Using the entries below, write out the line with "All structures and binding", the line with "## Trial 1: Asn4→Asp and Glu59→Gln", and every line in between, exactly as each is written.
--------------------
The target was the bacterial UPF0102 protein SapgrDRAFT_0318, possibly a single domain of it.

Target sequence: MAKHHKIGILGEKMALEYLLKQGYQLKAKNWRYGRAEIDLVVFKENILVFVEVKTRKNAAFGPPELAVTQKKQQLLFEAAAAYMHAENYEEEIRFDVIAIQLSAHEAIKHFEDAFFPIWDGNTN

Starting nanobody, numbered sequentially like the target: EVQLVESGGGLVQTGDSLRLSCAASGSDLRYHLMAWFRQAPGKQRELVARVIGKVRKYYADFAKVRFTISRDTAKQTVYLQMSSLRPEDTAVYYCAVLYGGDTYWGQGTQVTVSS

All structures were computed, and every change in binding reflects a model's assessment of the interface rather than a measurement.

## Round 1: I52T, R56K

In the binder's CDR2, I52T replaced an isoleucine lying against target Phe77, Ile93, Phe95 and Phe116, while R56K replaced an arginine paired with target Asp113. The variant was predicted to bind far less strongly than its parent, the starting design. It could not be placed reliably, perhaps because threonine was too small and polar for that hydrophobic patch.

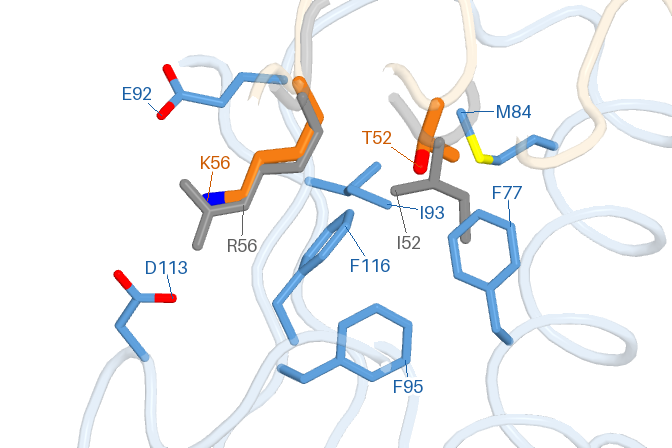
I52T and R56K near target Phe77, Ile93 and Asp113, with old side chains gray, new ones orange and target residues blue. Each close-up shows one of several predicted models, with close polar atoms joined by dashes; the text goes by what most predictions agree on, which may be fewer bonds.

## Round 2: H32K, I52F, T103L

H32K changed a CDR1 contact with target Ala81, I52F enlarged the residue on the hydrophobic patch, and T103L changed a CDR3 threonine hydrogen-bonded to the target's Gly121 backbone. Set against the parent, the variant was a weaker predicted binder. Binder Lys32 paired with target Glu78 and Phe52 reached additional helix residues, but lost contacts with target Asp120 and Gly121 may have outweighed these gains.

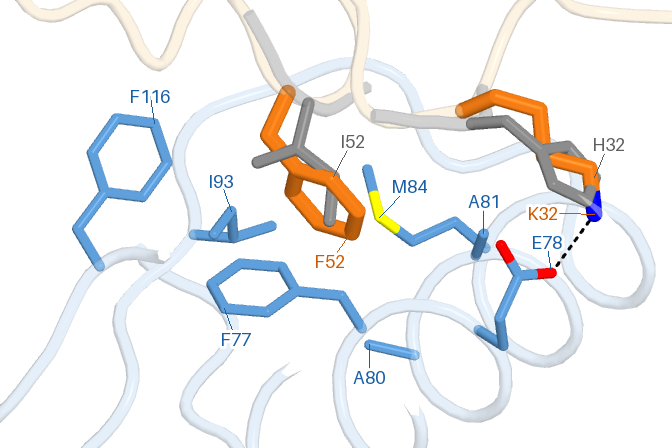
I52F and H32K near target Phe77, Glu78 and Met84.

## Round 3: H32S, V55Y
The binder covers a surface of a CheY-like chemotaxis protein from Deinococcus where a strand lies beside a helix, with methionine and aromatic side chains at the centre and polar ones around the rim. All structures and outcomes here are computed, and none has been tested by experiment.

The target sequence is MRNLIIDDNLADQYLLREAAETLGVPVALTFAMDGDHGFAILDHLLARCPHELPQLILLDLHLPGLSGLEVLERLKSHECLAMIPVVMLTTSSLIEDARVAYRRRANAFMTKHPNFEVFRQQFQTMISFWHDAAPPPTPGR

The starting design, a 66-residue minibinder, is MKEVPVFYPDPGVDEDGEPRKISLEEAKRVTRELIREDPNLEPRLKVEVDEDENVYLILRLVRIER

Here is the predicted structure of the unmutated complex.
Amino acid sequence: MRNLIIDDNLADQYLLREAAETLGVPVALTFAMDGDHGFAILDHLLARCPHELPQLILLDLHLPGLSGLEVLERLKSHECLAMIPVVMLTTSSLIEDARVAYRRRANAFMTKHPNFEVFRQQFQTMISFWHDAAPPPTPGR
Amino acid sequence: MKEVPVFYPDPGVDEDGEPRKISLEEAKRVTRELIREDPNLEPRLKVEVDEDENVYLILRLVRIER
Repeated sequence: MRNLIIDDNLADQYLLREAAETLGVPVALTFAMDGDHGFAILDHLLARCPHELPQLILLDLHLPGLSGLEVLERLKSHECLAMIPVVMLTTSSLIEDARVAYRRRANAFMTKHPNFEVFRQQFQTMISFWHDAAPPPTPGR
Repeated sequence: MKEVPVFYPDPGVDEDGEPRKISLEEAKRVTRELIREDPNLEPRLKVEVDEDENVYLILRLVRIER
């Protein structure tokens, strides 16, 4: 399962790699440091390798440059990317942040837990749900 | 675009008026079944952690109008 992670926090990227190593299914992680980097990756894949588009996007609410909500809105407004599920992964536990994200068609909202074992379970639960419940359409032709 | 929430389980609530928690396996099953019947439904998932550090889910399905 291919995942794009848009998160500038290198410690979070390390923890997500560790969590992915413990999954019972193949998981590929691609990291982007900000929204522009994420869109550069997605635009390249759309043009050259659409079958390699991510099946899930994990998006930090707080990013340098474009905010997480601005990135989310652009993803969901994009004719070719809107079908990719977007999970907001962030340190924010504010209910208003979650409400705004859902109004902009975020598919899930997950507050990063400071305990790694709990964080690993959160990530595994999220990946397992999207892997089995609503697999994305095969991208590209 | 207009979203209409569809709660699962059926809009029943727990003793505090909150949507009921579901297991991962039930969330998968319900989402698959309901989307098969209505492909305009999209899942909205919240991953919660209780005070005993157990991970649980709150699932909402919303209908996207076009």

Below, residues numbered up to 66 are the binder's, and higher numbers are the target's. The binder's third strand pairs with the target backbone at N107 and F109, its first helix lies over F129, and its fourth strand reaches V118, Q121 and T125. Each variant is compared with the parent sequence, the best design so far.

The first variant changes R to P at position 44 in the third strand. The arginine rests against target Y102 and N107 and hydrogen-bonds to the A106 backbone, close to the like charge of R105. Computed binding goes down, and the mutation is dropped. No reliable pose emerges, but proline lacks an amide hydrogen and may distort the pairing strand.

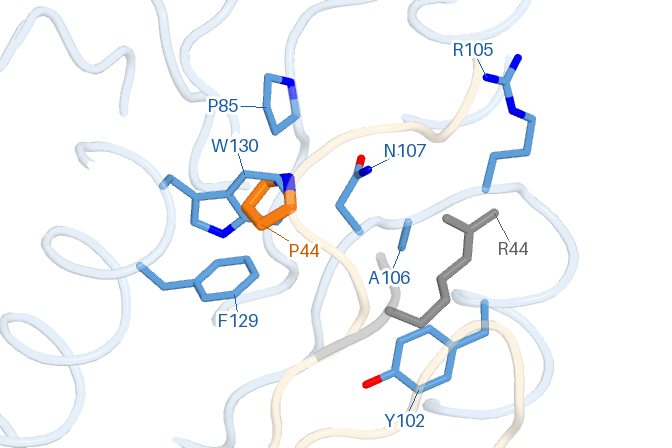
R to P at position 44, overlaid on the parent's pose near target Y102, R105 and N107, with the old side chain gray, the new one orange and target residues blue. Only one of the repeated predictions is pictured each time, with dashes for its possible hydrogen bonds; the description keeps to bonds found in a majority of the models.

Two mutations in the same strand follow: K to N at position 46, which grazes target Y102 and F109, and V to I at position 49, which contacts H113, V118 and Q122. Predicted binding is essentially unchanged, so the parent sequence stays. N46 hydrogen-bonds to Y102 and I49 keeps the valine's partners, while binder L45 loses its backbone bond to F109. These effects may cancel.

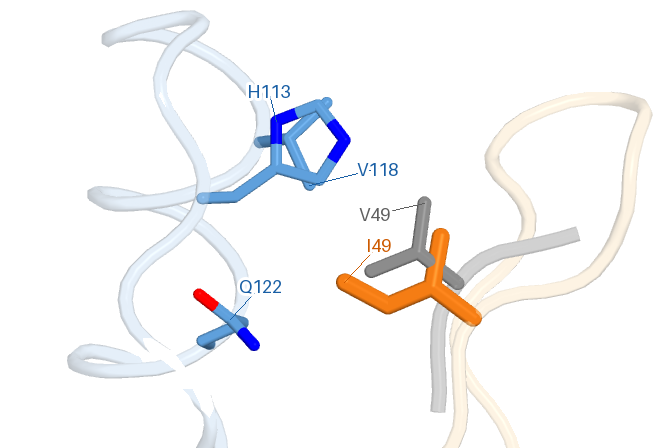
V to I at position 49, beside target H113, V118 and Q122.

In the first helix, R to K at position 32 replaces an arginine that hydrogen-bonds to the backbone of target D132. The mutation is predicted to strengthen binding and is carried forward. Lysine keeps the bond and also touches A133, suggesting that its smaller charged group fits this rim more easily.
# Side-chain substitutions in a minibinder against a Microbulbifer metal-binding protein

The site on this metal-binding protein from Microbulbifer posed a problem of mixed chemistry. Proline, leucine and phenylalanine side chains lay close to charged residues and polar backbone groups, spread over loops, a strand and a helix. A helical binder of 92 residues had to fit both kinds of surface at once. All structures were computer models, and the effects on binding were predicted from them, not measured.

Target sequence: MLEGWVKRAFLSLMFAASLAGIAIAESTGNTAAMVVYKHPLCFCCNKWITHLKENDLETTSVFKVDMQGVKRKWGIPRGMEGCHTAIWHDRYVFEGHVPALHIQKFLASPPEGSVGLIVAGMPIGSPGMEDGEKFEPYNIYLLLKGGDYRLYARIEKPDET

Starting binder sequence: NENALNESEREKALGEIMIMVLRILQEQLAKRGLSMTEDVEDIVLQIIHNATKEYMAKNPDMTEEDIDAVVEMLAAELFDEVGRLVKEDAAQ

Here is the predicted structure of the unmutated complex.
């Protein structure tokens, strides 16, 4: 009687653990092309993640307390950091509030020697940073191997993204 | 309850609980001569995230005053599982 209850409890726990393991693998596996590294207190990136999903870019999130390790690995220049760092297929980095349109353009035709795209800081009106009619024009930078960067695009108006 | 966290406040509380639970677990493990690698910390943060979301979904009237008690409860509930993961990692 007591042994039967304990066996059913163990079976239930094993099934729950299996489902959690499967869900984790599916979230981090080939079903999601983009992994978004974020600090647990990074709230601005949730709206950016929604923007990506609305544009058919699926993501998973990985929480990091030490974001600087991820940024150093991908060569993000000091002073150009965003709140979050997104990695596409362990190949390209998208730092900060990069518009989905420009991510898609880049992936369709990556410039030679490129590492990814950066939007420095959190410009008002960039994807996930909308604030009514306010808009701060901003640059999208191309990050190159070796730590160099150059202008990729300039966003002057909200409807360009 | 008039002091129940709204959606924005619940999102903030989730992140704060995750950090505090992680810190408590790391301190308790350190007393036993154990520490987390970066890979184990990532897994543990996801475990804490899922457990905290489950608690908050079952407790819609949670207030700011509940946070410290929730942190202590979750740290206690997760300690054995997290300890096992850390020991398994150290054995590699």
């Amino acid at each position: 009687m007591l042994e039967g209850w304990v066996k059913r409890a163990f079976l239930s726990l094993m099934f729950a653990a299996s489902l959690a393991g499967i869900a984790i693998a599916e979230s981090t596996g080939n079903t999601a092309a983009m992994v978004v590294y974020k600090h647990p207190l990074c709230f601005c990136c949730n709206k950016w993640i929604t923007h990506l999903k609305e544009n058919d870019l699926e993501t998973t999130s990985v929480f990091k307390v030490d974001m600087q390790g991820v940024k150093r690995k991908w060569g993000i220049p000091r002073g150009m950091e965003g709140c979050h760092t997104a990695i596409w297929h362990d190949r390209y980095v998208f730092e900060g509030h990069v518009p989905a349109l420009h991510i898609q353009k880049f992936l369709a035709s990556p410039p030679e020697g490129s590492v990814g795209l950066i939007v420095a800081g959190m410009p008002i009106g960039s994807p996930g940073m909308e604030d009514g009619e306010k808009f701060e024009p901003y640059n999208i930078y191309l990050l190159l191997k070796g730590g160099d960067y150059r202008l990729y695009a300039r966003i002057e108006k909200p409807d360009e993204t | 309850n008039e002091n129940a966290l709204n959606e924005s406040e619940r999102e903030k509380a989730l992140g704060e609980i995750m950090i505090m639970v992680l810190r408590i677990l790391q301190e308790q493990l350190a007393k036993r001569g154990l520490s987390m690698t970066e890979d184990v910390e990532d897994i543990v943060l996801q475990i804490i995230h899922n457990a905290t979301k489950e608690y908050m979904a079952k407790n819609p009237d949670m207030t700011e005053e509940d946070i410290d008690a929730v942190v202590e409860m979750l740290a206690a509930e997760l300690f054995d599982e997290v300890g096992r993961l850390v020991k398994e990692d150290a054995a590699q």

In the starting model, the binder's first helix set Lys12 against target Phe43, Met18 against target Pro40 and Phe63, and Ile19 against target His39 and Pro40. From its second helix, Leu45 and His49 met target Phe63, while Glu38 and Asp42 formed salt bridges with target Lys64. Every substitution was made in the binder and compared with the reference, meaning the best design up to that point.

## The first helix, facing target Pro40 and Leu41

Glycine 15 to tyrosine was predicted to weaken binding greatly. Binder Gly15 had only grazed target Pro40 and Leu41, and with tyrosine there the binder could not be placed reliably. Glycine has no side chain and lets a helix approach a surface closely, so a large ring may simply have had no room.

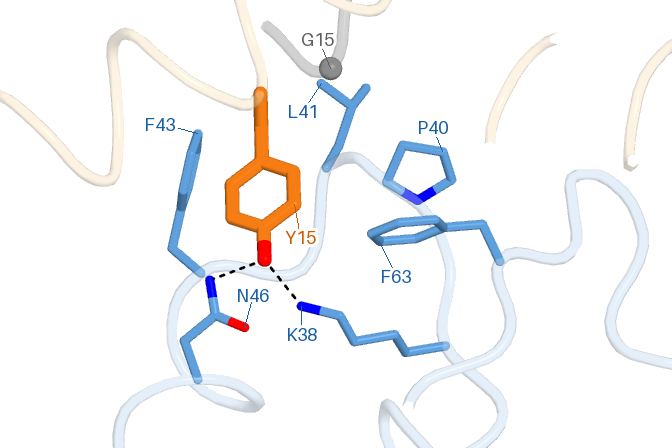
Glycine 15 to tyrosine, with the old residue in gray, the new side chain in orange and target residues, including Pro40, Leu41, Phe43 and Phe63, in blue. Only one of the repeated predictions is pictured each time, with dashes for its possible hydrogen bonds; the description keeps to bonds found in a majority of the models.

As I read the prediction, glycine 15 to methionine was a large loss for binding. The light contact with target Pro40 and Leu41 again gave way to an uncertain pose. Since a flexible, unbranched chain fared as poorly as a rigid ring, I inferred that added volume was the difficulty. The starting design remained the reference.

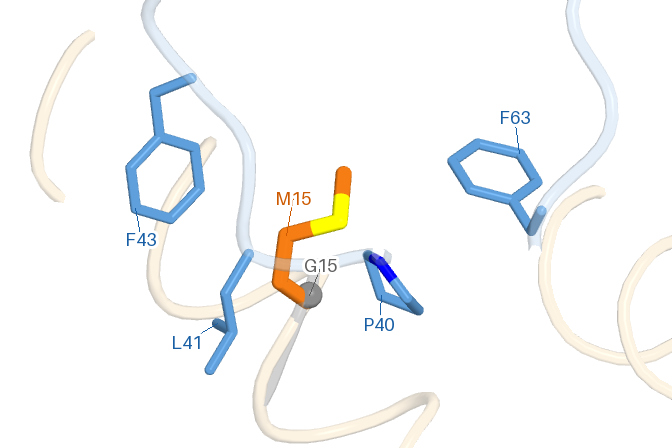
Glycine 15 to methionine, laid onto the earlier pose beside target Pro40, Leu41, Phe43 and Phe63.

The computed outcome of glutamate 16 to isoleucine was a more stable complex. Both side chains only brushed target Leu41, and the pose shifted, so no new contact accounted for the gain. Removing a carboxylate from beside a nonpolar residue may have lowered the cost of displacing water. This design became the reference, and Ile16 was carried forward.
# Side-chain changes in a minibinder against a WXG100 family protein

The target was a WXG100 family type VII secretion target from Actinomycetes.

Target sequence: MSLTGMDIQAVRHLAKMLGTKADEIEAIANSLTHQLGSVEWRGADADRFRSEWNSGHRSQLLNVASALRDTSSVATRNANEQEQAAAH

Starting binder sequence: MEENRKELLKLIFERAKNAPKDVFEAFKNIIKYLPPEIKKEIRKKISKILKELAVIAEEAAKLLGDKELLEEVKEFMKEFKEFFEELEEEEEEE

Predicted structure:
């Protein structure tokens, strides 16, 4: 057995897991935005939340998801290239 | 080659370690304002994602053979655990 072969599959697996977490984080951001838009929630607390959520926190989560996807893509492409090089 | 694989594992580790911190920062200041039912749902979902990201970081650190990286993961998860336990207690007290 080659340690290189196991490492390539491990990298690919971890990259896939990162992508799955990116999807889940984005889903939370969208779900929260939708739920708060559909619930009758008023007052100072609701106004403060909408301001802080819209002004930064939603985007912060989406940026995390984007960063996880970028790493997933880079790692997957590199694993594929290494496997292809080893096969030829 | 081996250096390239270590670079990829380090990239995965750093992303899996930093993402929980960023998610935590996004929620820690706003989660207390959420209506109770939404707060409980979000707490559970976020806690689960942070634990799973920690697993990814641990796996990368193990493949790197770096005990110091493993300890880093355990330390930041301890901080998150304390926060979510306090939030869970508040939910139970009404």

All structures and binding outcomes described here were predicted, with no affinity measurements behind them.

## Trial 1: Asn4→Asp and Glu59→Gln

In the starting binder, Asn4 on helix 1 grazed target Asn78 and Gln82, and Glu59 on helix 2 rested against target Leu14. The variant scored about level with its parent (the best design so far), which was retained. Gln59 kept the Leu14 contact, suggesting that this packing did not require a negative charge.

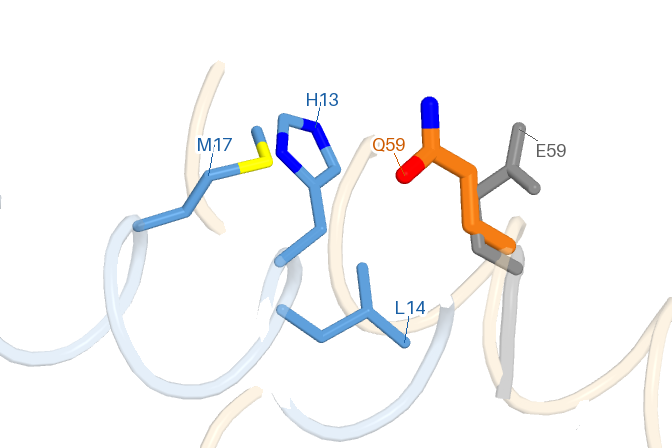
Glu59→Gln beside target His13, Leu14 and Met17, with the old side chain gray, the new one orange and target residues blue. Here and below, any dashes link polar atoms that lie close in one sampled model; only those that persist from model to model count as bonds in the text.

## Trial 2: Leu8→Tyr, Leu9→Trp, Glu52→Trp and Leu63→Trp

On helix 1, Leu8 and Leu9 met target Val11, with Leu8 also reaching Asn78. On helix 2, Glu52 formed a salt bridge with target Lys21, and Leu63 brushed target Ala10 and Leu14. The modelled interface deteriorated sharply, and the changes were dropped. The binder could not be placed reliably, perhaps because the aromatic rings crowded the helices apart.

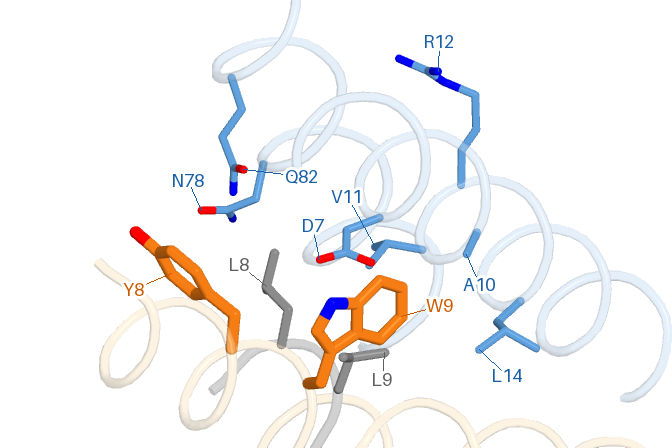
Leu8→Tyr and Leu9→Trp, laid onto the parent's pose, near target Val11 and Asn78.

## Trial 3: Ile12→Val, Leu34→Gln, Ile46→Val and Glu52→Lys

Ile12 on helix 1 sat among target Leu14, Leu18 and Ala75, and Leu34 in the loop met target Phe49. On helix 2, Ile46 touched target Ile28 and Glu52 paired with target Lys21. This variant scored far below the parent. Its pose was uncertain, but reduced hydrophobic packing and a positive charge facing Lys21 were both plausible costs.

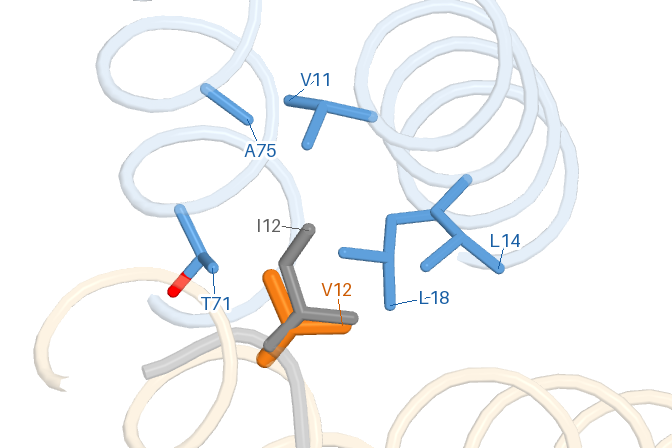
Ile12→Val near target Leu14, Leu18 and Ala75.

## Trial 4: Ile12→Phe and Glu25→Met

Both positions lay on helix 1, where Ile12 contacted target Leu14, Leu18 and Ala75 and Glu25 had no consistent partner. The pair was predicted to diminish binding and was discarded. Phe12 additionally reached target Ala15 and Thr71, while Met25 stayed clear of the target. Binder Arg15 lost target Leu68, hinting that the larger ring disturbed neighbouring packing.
--------------------
Solution to this task =
All structures and binding outcomes described here were predicted, with no affinity measurements behind them.

## Trial 1: Asn4→Asp and Glu59→Gln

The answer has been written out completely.